Try it:
Return every line below in which "incumbent" appears.

START Supplied entries

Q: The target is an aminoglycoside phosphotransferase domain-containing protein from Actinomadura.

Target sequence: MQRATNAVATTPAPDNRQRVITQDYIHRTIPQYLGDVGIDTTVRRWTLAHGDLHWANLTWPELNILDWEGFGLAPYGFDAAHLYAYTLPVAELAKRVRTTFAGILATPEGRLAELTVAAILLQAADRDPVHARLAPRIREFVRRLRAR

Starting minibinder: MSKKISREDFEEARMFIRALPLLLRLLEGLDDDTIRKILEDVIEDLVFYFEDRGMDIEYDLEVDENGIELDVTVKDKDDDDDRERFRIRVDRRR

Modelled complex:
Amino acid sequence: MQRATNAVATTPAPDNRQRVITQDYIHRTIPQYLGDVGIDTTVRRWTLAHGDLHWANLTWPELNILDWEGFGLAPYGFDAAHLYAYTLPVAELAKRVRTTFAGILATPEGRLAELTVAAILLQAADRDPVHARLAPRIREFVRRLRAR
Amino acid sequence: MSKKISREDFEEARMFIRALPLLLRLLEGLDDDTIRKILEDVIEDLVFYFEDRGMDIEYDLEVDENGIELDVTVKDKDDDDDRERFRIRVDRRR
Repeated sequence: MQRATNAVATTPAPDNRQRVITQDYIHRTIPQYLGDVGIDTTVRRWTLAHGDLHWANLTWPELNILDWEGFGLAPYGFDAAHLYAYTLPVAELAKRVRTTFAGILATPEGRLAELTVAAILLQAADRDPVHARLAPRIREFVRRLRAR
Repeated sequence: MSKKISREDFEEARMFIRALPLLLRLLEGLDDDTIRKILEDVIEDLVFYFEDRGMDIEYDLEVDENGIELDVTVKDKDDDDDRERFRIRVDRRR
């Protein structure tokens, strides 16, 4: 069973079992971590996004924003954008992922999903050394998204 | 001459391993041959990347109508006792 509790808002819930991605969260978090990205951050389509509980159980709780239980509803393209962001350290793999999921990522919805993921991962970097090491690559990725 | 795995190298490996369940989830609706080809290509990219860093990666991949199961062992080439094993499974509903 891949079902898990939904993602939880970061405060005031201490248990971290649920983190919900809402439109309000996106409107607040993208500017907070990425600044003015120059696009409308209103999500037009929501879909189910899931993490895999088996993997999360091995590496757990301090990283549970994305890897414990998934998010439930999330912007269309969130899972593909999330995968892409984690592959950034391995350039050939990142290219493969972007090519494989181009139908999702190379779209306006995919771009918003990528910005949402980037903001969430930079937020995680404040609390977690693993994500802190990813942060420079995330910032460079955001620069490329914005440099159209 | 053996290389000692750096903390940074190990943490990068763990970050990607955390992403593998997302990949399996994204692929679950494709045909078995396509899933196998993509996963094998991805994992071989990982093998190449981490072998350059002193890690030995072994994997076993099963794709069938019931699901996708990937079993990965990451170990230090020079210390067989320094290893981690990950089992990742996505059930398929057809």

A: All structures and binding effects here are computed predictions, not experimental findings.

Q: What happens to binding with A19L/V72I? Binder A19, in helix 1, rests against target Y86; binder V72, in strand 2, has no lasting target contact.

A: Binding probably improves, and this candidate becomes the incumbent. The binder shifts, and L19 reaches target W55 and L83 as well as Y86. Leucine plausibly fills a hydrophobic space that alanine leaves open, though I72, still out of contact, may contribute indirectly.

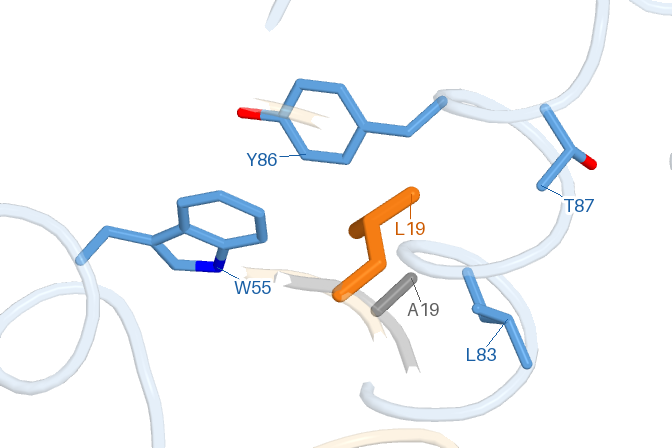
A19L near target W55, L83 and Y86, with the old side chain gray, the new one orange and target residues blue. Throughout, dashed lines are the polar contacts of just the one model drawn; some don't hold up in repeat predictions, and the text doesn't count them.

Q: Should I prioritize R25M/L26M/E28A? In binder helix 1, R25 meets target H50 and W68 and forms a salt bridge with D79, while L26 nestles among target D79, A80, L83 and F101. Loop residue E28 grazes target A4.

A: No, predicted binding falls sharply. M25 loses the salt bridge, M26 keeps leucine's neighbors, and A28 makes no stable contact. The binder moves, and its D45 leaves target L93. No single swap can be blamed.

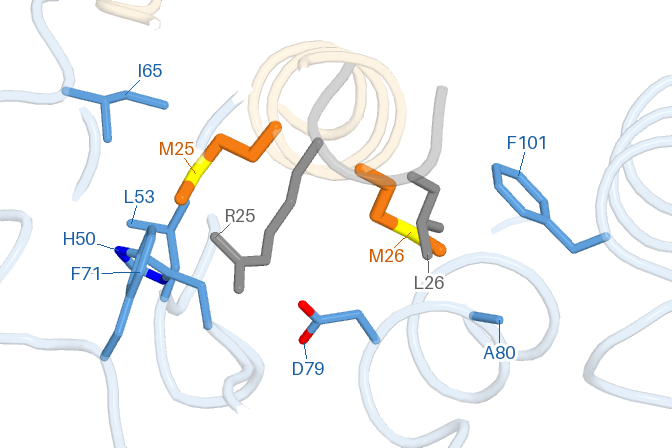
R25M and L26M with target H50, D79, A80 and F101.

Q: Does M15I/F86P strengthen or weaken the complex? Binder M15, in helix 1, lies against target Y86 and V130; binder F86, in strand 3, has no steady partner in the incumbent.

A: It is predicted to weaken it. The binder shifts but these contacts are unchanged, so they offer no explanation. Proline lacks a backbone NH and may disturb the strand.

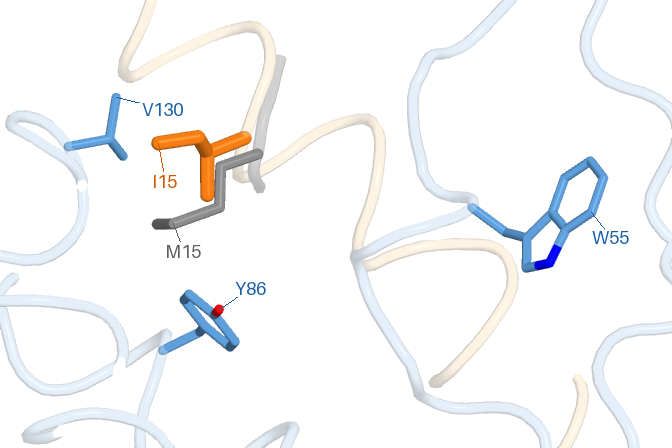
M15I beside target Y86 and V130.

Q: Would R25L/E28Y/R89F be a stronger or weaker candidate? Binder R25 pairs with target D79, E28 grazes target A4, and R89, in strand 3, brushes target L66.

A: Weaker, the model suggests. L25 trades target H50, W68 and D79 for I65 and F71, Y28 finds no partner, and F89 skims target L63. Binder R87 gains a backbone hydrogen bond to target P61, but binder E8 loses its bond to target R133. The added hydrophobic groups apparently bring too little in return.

END Supplied entries

Solution to the problem:
A: Binding probably improves, and this candidate becomes the incumbent. The binder shifts, and L19 reaches target W55 and L83 as well as Y86. Leucine plausibly fills a hydrophobic space that alanine leaves open, though I72, still out of contact, may contribute indirectly.
Q: Does M15I/F86P strengthen or weaken the complex? Binder M15, in helix 1, lies against target Y86 and V130; binder F86, in strand 3, has no steady partner in the incumbent.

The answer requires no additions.